The UK mining index (FTNMX1770), up 1 percent, was the top sectoral gainer, with shares in Rio Tinto (L:RIO), Antofagasta (L:ANTO) and Anglo American (L:AAL) rising 0.8 to 3.3 percent.
"Clearly sentiment has improved on expectations of some further Chinese support. More stimulus means hopefully more industrial production and more demand for metals," said Edmund Shing, global equity fund manager at BCS Asset Management.
Over the weekend, China unveiled details of its blueprint for a modern Silk Road to improve links from Asia to Europe and Africa, an initiative that could translate into a new wave of investment. Comments from People's Bank of China Governor Zhou Xiaochuan added to hopes of more easing.
Among other sharp movers, Kingfisher (L:KGF) rose 2.1 percent after Europe's largest home improvement retailer said its proposed 275 million euro ($298 million) purchase of smaller French rival Mr Bricolage had collapsed.
The blue-chip FTSE 100 index (FTSE) was up 0.4 percent at 6,883.92 points by 1424 GMT, after dropping 2.4 percent last week. The index rose towards a record high of 7,065.08 set on Tuesday, although remained about 2 percent away from that level.
Despite its return to all-time highs, the British blue-chip index has underperformed euro zone shares since the euro zone crisis peaked in the summer of 2012.

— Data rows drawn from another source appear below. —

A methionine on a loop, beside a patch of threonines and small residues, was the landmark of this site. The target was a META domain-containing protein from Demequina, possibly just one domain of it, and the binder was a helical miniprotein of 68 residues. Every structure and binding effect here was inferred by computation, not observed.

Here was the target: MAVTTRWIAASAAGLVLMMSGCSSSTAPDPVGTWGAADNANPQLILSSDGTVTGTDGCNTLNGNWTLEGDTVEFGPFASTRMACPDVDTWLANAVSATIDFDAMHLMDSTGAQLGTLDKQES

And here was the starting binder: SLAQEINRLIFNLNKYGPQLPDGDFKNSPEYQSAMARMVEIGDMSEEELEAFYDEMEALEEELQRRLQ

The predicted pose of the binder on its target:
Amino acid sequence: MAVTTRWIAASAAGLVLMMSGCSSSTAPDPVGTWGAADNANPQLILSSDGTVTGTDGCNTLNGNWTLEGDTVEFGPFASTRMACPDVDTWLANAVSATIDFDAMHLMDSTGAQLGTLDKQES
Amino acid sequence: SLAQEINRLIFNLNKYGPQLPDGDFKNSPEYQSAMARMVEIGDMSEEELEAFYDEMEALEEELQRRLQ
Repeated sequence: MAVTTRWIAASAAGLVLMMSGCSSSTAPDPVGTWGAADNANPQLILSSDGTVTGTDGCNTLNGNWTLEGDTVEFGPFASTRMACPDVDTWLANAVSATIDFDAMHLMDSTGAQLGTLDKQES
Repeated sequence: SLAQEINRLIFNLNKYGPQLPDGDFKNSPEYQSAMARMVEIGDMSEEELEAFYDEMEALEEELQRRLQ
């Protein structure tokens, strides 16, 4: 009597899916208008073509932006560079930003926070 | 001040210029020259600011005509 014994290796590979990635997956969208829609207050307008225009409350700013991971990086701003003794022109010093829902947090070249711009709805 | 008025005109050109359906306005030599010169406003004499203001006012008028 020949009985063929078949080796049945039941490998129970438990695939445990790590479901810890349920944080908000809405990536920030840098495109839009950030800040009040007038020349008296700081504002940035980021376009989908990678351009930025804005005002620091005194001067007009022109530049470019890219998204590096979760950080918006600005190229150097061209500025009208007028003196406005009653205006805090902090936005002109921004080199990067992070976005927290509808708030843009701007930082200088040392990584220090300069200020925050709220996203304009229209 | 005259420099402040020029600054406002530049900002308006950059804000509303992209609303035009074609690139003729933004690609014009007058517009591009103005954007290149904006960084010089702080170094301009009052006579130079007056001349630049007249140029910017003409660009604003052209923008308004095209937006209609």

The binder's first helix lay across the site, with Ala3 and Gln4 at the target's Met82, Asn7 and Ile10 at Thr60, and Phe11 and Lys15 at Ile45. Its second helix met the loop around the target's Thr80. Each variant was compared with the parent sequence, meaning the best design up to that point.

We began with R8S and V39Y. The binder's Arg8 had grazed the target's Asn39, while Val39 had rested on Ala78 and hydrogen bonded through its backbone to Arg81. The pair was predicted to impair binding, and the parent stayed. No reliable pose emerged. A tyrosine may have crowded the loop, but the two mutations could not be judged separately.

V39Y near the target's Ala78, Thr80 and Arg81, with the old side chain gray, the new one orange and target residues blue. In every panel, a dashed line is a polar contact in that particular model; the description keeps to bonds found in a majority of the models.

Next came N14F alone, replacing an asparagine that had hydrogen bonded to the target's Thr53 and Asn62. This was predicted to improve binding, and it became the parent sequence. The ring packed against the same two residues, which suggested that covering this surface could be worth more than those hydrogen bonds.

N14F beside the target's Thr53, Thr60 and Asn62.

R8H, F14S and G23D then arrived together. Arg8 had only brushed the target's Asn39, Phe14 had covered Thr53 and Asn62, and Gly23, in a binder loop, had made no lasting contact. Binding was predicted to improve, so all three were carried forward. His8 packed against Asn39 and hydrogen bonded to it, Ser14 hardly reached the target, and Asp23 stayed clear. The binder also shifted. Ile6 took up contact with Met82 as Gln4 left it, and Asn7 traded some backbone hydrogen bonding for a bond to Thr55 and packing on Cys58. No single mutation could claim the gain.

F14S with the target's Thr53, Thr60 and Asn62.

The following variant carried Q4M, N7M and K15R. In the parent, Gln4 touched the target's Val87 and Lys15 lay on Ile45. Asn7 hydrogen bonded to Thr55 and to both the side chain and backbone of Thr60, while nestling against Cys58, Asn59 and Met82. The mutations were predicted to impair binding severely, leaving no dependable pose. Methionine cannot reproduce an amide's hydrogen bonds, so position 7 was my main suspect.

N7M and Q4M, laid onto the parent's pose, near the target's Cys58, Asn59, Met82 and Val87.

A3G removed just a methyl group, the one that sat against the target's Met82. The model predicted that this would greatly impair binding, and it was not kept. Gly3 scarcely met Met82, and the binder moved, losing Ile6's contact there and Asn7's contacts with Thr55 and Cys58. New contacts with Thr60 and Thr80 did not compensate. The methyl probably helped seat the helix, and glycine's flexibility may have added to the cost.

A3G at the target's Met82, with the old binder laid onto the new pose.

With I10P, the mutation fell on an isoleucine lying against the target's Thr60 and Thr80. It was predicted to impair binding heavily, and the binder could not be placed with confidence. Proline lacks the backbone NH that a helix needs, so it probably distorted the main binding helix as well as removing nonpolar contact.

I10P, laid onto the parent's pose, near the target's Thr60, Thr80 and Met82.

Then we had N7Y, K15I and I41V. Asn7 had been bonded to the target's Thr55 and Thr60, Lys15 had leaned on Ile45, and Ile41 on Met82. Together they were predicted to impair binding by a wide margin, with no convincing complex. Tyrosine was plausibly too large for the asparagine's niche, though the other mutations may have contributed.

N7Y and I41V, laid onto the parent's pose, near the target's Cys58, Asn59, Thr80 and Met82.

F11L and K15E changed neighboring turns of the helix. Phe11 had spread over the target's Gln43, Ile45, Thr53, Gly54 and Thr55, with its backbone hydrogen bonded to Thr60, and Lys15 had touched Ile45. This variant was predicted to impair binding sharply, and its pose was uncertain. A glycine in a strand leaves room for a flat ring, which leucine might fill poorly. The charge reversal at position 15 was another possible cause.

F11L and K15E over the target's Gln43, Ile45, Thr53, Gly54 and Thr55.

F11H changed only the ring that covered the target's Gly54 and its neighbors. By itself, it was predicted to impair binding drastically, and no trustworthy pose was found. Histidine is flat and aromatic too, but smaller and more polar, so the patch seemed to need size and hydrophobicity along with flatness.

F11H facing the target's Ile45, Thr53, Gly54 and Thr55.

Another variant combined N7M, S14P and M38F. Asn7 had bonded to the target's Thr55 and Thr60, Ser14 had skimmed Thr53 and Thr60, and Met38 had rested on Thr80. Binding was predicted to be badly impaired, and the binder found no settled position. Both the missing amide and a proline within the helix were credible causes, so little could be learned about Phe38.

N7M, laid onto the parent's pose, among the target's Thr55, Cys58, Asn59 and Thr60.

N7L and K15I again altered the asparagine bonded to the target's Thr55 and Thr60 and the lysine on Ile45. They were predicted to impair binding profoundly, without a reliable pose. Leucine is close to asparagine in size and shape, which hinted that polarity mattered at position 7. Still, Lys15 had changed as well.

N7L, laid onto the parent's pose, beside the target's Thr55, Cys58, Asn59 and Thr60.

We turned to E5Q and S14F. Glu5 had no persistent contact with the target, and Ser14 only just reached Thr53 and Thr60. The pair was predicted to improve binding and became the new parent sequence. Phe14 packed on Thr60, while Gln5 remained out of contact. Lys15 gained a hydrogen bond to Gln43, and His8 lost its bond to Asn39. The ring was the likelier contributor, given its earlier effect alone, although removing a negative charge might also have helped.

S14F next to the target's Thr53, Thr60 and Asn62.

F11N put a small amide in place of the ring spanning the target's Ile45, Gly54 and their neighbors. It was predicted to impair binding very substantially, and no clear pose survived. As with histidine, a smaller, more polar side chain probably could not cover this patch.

A general election on May 7, the outcome of which is still deeply uncertain, has many investors betting that this underperformance could continue.
"On the positive side UK relative valuations have improved substantially following the 30 percent underperformance versus euro zone. However, the May elections could be quite messy; we prefer to stay (underweight) into that event risk," equity strategists at JP Morgan said in a note.
Shares in ARM rose 1.5 percent, recovering after dropping 10 percent in two days last week. It gained following a rebound in semiconductor stocks in U.S. trade on Friday after a report that Intel (O:INTC) was in talks to buy rival Altera Corp (O:ALTR).
"The sector is still fairly solid. It obviously had a pull-back over the last week or so ... but the trend remains fairly bullish across the board," said Manoj Ladwa, head of trading at TJM Partners.